Science magazine has a story suggesting that we retire the term prediabetes. They cite people who say the progression from prediabetes to diabetes is low (less than 2% per year or 10% in five years, rather than the 15% t0 30% that has been cited by the Centers for Disease Control and Prevention) and there are no drugs that specifically target prediabetes. So why worry people?

The Diabetes Prevention Program study, which ended in 2001, showed that those who received intensive lifestyle changes reduced their development of type 2 diabetes by 58 percent. But those patients received intensive counseling and support, which is too expensive to offer to every person diagnosed with prediabetes.

Metformin alone (850 mg twice a day) lowered diabetes incidence by 31 percent, but there was some disagreement over whether the drug really kept the patients from developing diabetes or whether the metformin simply masked any diabetes that developed.

These opponents of the idea of prediabetes also claim that prediabetes doesn't increase the risk of heart disease and argue that the costs of treating patients with prediabetes outweigh the benefits.

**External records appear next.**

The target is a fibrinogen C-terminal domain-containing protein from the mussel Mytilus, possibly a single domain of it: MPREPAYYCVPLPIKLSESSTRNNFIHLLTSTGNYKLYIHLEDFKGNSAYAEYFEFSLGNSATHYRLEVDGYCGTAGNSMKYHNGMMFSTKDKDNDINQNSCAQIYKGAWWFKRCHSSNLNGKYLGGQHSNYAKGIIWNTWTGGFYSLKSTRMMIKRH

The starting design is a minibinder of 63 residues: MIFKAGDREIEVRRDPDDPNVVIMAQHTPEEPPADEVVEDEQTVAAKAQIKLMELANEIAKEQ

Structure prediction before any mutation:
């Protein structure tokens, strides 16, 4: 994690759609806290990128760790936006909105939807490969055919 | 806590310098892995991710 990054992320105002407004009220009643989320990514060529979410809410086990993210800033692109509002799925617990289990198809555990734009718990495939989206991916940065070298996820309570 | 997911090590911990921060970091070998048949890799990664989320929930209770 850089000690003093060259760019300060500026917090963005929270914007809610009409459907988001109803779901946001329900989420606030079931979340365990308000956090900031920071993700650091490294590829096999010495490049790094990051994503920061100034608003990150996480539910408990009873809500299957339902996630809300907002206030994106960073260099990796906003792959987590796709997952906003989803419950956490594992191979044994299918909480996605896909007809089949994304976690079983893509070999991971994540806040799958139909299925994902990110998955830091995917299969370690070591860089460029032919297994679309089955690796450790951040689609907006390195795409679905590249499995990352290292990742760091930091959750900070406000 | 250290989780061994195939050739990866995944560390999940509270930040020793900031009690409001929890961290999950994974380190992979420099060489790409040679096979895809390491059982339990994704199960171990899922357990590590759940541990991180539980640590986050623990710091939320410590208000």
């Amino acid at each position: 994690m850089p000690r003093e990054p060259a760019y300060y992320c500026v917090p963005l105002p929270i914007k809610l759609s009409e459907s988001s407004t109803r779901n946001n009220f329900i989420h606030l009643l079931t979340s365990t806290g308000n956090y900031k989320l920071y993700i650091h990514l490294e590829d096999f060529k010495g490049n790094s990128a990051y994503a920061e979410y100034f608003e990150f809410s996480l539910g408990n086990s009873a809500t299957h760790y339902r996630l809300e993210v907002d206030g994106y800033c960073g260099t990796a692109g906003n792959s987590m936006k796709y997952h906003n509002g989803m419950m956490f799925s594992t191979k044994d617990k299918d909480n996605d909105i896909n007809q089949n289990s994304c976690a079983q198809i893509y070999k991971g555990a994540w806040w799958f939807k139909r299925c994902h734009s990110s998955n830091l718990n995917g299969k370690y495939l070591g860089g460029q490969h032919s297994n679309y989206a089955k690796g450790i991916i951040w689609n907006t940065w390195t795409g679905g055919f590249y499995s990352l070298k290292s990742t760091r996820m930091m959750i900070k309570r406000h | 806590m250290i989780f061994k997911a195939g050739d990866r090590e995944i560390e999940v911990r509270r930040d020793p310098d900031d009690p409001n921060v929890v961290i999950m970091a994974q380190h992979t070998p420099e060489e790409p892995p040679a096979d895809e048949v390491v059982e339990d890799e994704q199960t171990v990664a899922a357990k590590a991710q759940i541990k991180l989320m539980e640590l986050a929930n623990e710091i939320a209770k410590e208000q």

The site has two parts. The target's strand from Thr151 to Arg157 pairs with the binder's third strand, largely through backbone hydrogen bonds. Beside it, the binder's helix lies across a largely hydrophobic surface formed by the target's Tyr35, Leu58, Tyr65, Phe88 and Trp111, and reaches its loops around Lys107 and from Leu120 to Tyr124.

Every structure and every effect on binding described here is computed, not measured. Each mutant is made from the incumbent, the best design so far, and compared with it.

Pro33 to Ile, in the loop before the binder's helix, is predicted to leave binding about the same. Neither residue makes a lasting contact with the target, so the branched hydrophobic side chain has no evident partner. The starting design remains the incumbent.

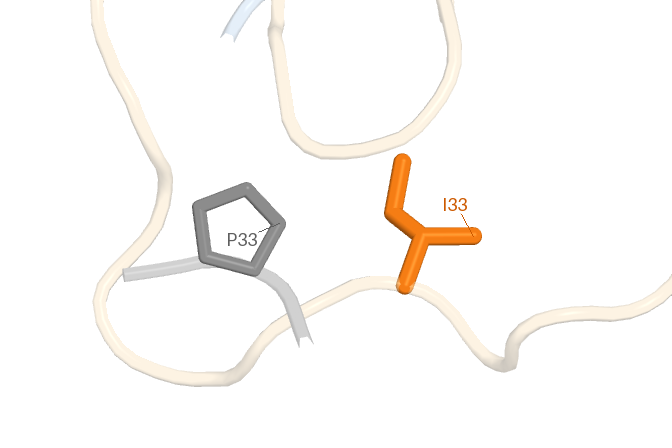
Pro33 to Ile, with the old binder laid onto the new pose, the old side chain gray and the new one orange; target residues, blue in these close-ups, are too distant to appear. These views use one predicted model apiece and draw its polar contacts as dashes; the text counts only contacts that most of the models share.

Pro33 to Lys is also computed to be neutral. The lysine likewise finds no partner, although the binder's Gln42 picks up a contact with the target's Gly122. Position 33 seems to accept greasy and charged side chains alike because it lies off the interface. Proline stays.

I understand their reservations, but I don't agree that we shouldn't warn people that they are on the track to diabetes. Patients are different, and there are always some who, when told they have prediabetes, will ask for a pill and not want to do anything about changing their habits. There are others who might like to eat a whole-food diet with lots of vegetables, but they can't afford it, or the stores in their area don't carry healthy foods.

But there are also patients who, if warned, will take serious steps to improve their health. A fascinating example of this is geneticist Michael Snyder, who found out as a result of an exhaustive genome and metabolic analysis that his blood glucose (BG) went very high after a viral infection, and when a doctor later said he had type 2 diabetes, he worked hard on diet and exercise and brought things back to normal.

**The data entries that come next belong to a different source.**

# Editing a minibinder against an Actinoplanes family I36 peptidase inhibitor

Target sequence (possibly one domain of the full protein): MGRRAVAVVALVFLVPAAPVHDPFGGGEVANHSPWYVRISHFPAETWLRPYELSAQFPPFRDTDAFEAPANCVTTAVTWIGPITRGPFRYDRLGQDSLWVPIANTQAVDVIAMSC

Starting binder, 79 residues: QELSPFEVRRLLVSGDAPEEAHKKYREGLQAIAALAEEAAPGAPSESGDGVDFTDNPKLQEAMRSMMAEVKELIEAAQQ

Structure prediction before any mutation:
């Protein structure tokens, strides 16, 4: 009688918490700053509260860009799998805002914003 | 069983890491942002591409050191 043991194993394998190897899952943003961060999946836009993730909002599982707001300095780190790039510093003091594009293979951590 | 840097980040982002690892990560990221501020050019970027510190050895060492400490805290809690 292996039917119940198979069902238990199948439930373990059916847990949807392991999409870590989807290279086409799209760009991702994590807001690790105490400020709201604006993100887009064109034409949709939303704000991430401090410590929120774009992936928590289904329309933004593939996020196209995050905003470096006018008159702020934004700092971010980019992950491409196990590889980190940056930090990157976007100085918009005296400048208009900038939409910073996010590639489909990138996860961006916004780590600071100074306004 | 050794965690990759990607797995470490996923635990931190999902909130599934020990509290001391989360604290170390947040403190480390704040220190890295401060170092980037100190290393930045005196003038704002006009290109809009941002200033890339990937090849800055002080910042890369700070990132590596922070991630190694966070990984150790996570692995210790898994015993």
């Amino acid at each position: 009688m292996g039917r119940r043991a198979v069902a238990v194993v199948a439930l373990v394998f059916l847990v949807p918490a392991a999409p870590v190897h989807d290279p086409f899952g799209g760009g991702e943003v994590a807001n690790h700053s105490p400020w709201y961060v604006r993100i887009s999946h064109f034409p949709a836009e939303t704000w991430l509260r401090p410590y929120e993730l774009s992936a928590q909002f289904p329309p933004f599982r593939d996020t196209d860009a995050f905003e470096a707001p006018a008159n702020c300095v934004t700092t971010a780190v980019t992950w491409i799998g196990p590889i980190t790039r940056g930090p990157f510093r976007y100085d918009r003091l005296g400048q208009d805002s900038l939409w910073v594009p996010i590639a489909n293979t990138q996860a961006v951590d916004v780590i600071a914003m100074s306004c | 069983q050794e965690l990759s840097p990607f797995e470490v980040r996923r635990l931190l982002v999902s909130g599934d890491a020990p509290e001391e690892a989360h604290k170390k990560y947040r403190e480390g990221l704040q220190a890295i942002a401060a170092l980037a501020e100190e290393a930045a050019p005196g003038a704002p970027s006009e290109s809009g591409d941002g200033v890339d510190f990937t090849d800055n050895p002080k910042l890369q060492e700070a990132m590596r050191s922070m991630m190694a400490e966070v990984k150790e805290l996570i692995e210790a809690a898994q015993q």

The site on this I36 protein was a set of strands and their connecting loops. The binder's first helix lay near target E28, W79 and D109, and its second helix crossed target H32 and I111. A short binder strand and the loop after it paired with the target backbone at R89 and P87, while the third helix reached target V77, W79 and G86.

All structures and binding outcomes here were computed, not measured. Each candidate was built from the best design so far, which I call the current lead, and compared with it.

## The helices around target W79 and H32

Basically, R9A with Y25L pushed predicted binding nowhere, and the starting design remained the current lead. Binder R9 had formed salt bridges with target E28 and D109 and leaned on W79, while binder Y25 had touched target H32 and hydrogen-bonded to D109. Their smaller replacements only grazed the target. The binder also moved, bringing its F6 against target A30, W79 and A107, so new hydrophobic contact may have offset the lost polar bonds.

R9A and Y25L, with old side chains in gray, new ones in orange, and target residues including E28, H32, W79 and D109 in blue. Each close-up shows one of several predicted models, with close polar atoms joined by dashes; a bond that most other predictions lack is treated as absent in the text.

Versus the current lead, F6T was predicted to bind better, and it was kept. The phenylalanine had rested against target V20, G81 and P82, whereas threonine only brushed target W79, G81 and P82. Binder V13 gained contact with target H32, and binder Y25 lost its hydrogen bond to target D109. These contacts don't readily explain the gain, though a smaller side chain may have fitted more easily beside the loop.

Snyder recently published a paper on glucose spikes in nondiabetics. He says 70% of people with prediabetes will progress to overt diabetes.

So should motivated patients be denied early warnings just because other people won't do anything about their health?

And even if only 2% of patients per year progress to overt diabetes, if you're one of the 2%, wouldn't you want to be warned?

I also don't agree that prediabetes doesn't increase the risk of heart disease. I've seen studies saying that even A1c's considered normal increase the risk, but I didn't save them as I thought that was generally accepted. Here is one example.

One problem is that definitions of things like prediabetes and diabetes depend on where some group of physicians decide to put a cutoff point. It's not as if you're totally healthy until you reach that point and then suddenly you're sick. When I was diagnosed in 1996, the cutoff for diabetes was a fasting BG level of 140 mg/dL. Then that was reduced to 126. And fasting BG levels can change from day to day. Does that mean you can have diabetes on Wednesday when your fasting BG level was 127 but you were cured on Friday when it was 125?

Today the A1c is often used for diagnosis, but that too is not an exact method. When I've had A1c tests at two different sites, they often don't agree.

 So should we retire the term prediabetes?

When I was diagnosed, the term prediabetes didn't exist. Instead you were said to have impaired glucose tolerance if your BG levels went higher than normal after meals and impaired fasting glucose if they were high when you got up. Both categories were combined into the prediabetes term. I think it's less important what you call it than having a physician who will warn you if all is not well and then help you prevent diabetes, or who will refer you to someone else who can do this.

I think the term prediabetes probably has a bigger impact on the patient than something like impaired glucose tolerance so the patient will be motivated to do something about it. Most people who are diagnosed with diabetes are overweight, and most people who are overweight have been trying to lose weight off and on for years. A diagnosis of prediabetes can be the kick in the pants they need to take the weight loss seriously.

Regardless of whether or not you agree about dumping the term prediabetes, the article in Science is a good summary of how professional organizations can disagree about diagnostic criteria, how those who specify those criteria often receive large amounts of money from drug companies, and how attitudes change through the years.